BTW there are two different ways to perform a ROM update:

  • At power-on: Boot from a floppy image
  • While running BeOS: Drag a ROM update on the ROMUpdater application
  • How does the lack of MESI on these CPU models make any difference to the work needed to port Haiku?

    Haiku, like BeOS, will run poorly on a BeBox compared to an otherwise similarly powerful dual CPU system because of the crappy cache coherency, but you can’t really fix that in software.

    There are tricks to reduce sharing that newer systems do - Linux on big iron ccNUMA systems, that sort of thing - but they consume a lot of RAM and the BeBox is rather RAM starved already.
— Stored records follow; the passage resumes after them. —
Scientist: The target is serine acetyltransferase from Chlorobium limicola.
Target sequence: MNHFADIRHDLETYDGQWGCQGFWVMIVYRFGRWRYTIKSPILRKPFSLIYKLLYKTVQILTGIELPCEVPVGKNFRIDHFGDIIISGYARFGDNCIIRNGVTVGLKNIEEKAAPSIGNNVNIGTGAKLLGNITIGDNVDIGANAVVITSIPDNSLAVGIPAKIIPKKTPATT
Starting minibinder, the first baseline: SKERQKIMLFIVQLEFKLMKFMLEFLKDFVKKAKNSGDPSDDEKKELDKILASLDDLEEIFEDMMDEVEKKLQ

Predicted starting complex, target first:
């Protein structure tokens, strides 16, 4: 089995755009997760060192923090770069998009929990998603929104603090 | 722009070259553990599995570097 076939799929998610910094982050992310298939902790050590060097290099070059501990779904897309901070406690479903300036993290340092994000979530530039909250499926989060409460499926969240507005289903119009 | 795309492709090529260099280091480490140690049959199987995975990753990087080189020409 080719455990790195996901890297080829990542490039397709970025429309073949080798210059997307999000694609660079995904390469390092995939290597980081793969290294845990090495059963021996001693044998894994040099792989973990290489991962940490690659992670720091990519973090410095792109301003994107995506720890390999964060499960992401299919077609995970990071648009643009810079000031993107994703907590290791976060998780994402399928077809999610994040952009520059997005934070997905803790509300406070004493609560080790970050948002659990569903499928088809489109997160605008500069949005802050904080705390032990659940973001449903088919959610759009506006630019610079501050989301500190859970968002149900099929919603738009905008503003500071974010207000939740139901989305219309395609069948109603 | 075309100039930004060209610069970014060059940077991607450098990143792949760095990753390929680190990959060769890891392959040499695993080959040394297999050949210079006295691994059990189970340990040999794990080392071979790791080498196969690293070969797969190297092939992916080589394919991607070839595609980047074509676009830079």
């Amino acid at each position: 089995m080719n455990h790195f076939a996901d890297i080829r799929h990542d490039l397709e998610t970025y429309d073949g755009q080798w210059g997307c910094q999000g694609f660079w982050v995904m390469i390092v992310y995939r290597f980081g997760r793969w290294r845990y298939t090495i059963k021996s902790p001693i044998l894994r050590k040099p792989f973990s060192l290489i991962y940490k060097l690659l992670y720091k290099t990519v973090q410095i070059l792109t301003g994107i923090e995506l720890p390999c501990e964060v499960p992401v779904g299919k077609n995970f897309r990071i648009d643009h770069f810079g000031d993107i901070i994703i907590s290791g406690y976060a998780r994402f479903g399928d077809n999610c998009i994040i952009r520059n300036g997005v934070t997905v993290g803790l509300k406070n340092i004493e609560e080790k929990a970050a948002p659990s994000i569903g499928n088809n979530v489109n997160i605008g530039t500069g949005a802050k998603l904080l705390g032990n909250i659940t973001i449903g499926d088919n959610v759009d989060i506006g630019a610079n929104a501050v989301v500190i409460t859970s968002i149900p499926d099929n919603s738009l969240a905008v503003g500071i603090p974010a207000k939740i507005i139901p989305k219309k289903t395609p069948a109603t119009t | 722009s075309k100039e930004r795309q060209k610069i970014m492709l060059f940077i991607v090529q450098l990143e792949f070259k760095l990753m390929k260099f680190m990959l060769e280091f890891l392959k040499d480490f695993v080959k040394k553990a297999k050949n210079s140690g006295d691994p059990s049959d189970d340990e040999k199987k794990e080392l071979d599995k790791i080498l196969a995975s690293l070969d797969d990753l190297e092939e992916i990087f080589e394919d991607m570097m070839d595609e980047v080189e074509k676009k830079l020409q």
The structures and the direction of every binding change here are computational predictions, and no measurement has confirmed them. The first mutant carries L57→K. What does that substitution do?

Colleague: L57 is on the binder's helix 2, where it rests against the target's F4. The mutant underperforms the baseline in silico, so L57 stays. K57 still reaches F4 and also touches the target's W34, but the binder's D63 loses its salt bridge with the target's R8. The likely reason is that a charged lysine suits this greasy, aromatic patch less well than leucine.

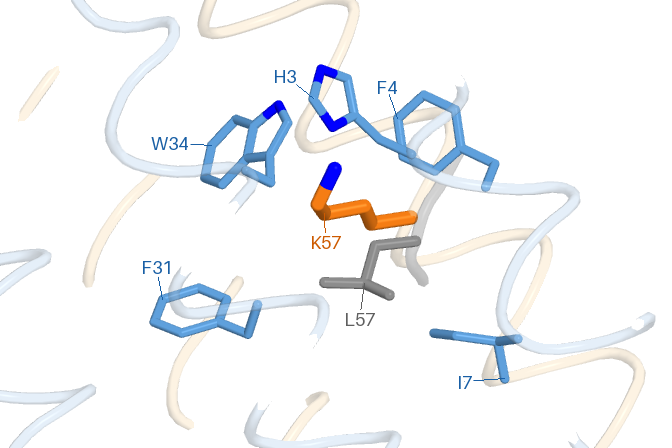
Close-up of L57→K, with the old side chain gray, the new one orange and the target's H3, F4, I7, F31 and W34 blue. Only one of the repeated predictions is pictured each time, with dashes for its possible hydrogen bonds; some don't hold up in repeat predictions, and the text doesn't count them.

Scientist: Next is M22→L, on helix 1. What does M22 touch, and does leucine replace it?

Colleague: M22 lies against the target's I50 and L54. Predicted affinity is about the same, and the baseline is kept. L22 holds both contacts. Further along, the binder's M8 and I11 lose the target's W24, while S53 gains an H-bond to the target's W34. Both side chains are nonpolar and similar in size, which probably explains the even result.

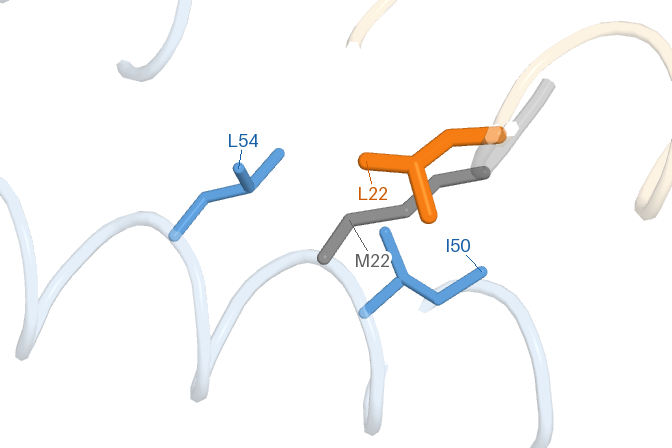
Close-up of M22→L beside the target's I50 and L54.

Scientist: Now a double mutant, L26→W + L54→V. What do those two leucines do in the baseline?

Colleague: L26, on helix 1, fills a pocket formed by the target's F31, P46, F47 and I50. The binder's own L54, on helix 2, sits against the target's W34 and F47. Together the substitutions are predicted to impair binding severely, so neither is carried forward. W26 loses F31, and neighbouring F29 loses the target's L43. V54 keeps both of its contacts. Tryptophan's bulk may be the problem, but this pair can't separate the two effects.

And Haiku doesn’t really have the tools for this work anyway.

    I wonder why some people are still thinking back, and not ahead.
    I guess it should be more interesting to know: Will haiku run on ARM. Will there be a haiku version that is also usable with a tablet?
    Will Haiku run on my phone… etc

    I still wonder why some people are still somehow stuck in the past.

    As i said from the start, this was just a hobby question so there’s no need to take it seriously. As much as i’d love to see Haiku ported to the BeBox i know it most likely won’t happen, unless someone wanted to try it just for fun as one person mentioned earlier.

    Its not necessarily about being “stuck in the past”, but rather just a “fun side-project”.

    Hi

    You are right, my earlier post was not clear. My apologies.

    Take a look at this: http://www.freescale.com/files/32bit/doc/app_note/AN1294.pdf

    You will see that the 603/603e requires additional support from the OS when used in an SMP configuration; on the 604 and later these functions are handled through memory bus signals automatically generated and snooped by the hardware in response to CPU instructions.

    Basically you would need to use interprocessor interrupts to signal to sibling processors that they should flush their instruction cache or TLBs. I think you may also need a system call for applications which use self modifying code (eg JIT or incremental compilers) to signal that instruction caches should be flushed.

    I’m not saying it’s impossible (clearly it is possible!), simply that additional code would be required that more recent CPUs would not require since they employ additional cache and TLB coherency hardware.

    [quote=wrs]Take a look at this: http://www.freescale.com/files/32bit/doc/app_note/AN1294.pdf
    [/quote]

    Ah, yes, there’s indeed quite a lot more going on than just the lack of MESI, I see. This was very interesting and I didn’t find any equivalently informative explanations in other discussions of this stuff, so thank you very much for pointing me at the app note.

    You are quite right, even judging from that brief application note it would be a considerable amount of rather low-level programming work to get Haiku running properly (without disabling the other CPU) let alone achieve the speed that this hardware is theoretically capable of.

    In a way that actually makes the challenge more tempting, it’s an opportunity to get very involved with the low-level fundamentals of multi-processor systems. Perhaps somebody who owns a BeBox will take it up for this reason.